Huang Qing, Lam Avery J, Boardman Dominic A, Dawson Nicholas A J, Levings Megan K
Department of Surgery, University of British Columbia, Vancouver, Canada.
BC Children's Hospital Research Institute, Vancouver, Canada.
Bio Protoc. 2021 Nov 5;11(21):e4217. doi: 10.21769/BioProtoc.4217.
Regulatory T cells (Tregs) suppress immune responses via a variety of mechanisms and can be used as a cellular therapy to induce tolerance. The function of Tregs is commonly assessed in vitro using assays that measure suppression of effector T cell proliferation and/or cytokine production. However, Tregs can also suppress the function of antigen presenting cells, creating a need for methodology to routinely measure this aspect of their function. This protocol describes a method to measure human Treg-mediated suppression of CD80 and CD86 expression on mature, monocyte-derived dendritic cells. Representative data show suppression mediated by polyclonal Tregs as well as antigen-specific Tregs generated using chimeric antigen receptor (CAR) technology. This method can be used in parallel to T cell suppression assays to measure the functional activity of human Tregs.

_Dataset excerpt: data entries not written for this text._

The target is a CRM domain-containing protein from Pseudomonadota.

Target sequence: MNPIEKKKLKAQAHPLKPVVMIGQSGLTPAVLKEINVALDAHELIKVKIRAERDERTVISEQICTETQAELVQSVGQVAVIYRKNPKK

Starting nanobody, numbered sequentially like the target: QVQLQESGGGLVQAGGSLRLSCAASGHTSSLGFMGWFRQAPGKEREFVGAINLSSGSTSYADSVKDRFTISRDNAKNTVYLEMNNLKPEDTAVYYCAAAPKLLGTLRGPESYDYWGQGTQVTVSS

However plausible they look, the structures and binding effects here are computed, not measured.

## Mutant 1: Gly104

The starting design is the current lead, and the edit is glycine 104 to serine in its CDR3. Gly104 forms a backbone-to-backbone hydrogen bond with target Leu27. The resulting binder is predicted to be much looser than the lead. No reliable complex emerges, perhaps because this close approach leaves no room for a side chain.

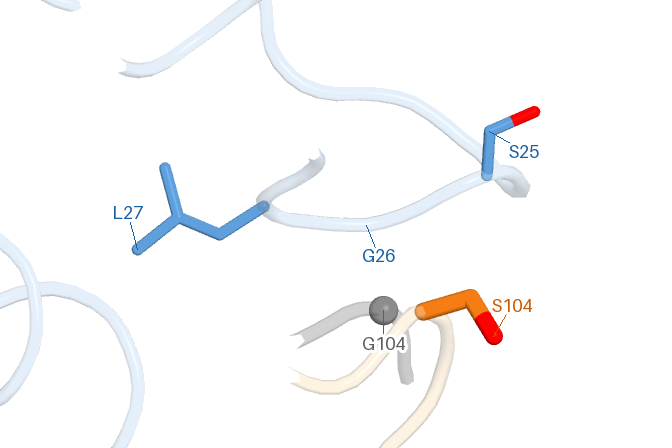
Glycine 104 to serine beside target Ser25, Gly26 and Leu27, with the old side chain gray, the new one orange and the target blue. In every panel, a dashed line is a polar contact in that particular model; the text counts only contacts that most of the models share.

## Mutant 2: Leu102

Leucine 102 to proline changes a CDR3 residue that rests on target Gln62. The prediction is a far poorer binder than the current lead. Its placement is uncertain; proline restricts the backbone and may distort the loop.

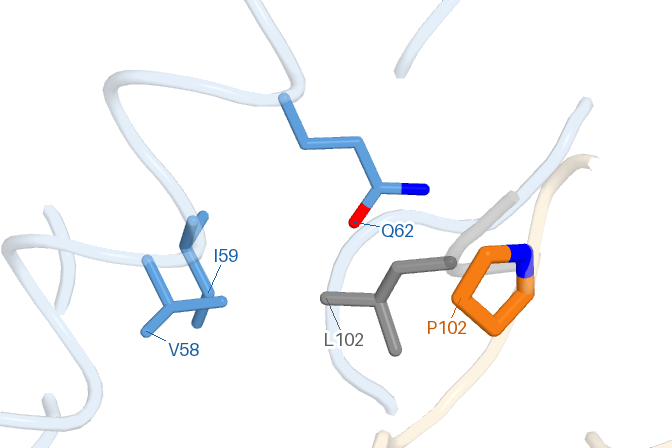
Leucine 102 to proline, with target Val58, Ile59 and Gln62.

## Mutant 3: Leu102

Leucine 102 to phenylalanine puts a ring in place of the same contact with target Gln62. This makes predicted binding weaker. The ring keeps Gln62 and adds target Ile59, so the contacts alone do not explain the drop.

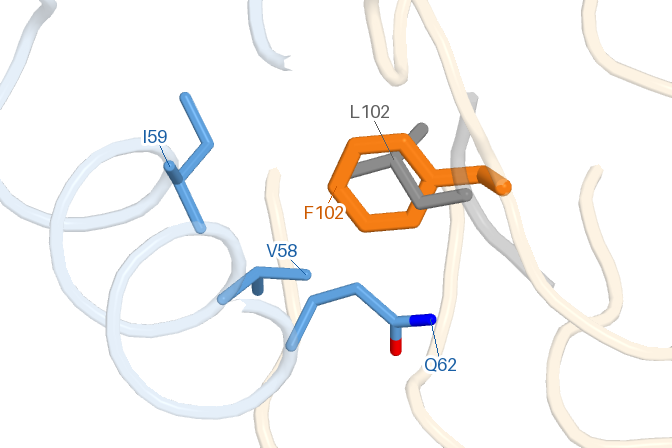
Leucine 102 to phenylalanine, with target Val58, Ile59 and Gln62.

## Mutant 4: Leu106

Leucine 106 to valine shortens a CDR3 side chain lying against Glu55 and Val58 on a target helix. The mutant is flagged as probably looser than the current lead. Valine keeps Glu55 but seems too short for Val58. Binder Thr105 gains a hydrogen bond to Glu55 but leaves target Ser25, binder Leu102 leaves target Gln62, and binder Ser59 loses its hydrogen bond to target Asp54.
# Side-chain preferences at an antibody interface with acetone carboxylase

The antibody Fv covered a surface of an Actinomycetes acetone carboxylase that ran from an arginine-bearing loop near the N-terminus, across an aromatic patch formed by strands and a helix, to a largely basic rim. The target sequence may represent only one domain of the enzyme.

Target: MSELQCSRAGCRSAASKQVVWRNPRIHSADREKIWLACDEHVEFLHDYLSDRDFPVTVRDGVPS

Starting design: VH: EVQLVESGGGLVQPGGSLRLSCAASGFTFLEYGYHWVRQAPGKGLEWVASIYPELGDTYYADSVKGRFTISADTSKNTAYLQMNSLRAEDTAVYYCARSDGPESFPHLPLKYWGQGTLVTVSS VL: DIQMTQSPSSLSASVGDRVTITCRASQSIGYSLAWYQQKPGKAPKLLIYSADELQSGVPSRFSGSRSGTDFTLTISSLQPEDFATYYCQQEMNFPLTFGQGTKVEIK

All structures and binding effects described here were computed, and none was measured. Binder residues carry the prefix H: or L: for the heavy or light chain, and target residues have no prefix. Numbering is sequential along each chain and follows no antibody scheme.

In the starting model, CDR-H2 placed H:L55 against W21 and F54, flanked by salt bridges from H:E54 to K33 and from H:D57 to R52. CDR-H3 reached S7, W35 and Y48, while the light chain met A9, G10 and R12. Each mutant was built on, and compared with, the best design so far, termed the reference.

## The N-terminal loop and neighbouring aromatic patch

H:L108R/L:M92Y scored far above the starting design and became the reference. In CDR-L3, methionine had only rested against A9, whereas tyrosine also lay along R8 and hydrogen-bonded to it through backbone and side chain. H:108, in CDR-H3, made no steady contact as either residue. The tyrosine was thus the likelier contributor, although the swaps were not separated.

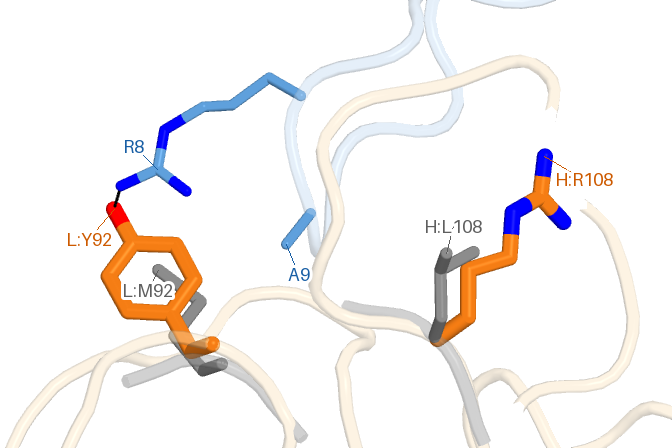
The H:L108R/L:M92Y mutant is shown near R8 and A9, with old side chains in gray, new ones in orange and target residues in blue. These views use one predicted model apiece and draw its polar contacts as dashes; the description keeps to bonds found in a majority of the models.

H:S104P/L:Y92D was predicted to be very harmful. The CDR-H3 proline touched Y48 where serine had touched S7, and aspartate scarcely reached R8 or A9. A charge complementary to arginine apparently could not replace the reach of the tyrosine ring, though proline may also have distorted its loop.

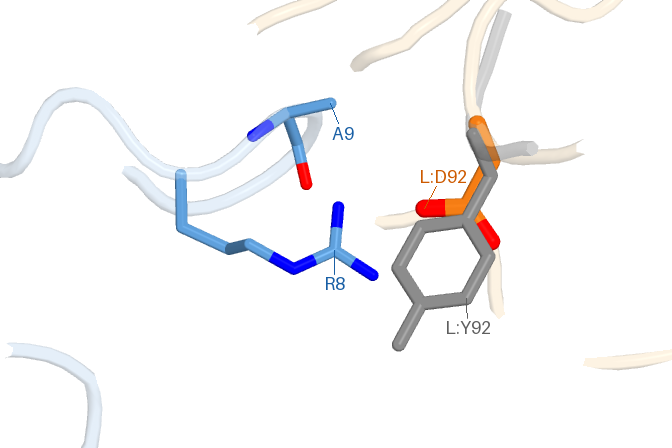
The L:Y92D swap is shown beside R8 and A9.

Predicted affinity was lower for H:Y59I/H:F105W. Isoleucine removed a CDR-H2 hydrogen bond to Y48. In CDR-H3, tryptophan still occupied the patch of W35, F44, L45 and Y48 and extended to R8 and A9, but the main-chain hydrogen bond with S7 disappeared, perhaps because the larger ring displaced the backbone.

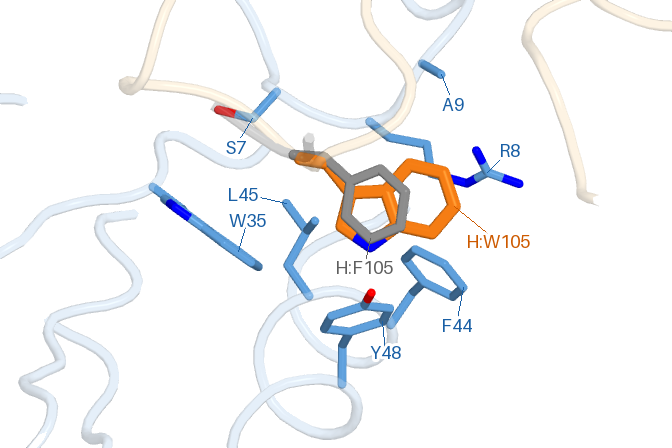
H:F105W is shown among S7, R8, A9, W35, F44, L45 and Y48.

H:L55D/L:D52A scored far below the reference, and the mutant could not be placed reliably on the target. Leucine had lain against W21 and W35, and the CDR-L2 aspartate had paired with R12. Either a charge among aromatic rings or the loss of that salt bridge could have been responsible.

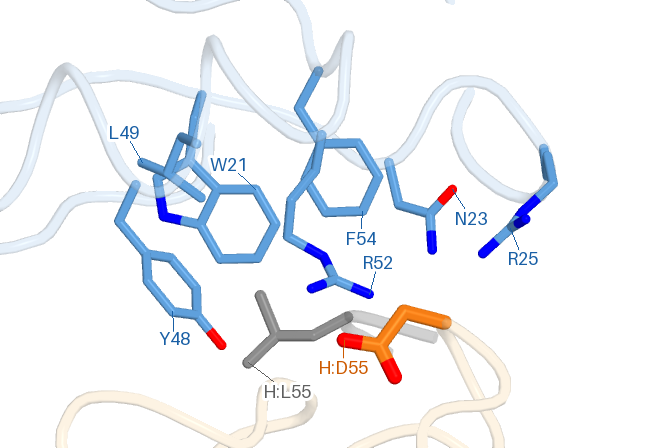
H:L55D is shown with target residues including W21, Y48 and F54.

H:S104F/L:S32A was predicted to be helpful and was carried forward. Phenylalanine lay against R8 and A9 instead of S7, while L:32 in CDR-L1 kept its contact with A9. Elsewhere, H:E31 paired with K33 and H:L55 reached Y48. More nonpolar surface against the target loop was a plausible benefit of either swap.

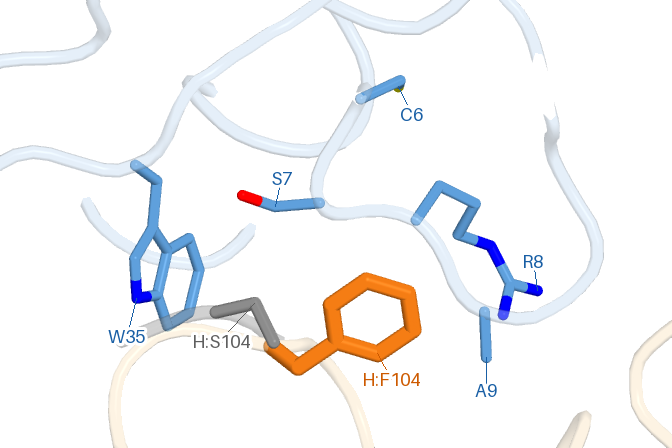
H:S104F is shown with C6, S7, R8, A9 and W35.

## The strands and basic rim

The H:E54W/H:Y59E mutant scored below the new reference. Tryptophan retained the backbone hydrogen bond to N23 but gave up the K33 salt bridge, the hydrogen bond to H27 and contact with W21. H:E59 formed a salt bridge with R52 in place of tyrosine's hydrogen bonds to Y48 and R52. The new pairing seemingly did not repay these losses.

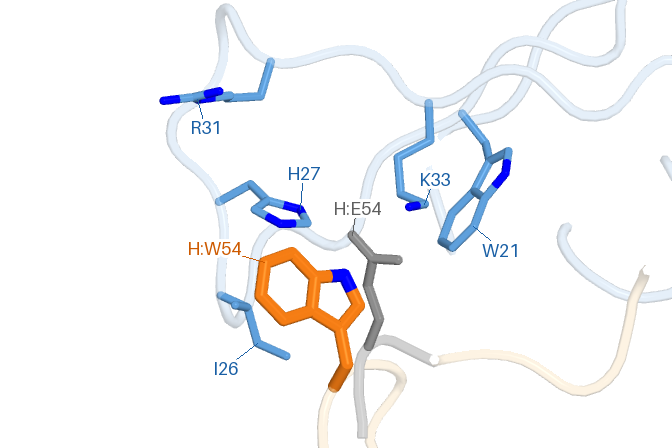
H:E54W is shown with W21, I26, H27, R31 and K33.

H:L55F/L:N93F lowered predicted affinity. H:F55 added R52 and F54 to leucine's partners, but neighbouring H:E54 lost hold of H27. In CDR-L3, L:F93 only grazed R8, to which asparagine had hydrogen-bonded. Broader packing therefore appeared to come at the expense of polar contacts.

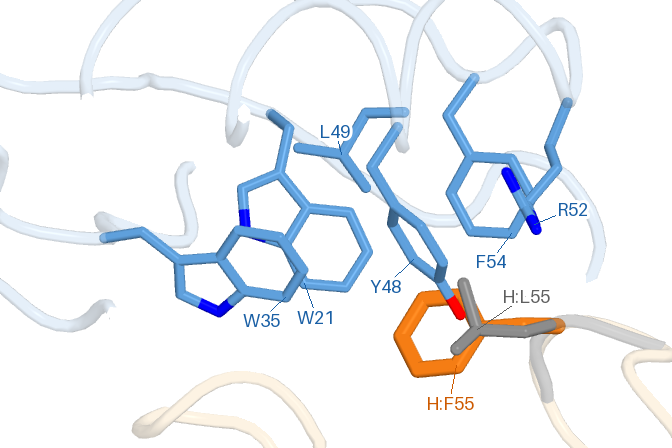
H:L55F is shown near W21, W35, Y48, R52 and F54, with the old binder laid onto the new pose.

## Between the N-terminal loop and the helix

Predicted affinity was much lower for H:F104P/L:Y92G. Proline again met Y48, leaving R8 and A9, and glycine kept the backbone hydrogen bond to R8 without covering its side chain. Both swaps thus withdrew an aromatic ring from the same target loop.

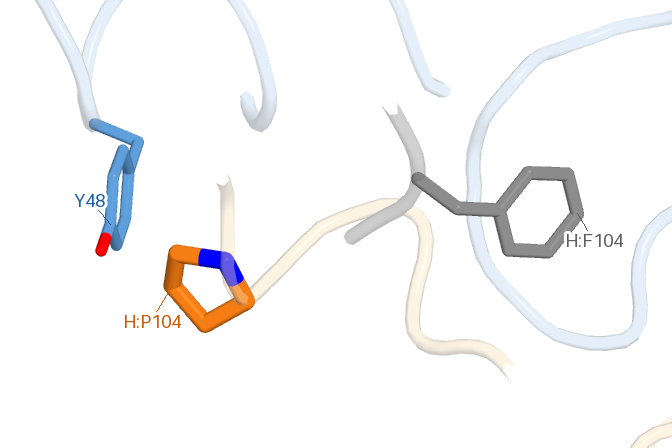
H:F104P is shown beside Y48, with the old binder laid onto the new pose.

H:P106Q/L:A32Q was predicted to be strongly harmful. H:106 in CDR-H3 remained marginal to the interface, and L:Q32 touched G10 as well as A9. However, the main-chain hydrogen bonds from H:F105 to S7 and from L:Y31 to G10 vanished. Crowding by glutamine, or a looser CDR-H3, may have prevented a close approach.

调节性T细胞(Tregs)通过多种机制抑制免疫反应,可作为一种细胞疗法来诱导免疫耐受。Tregs的功能通常在体外通过检测效应T细胞增殖抑制和/或细胞因子产生的试验来评估。然而,Tregs也能抑制抗原呈递细胞的功能,因此需要一种方法来常规测量其这方面的功能。本方案描述了一种测量人Tregs介导的对成熟单核细胞来源的树突状细胞上CD80和CD86表达抑制作用的方法。代表性数据显示了多克隆Tregs以及使用嵌合抗原受体(CAR)技术产生的抗原特异性Tregs介导的抑制作用。该方法可与T细胞抑制试验并行使用,以测量人Tregs的功能活性。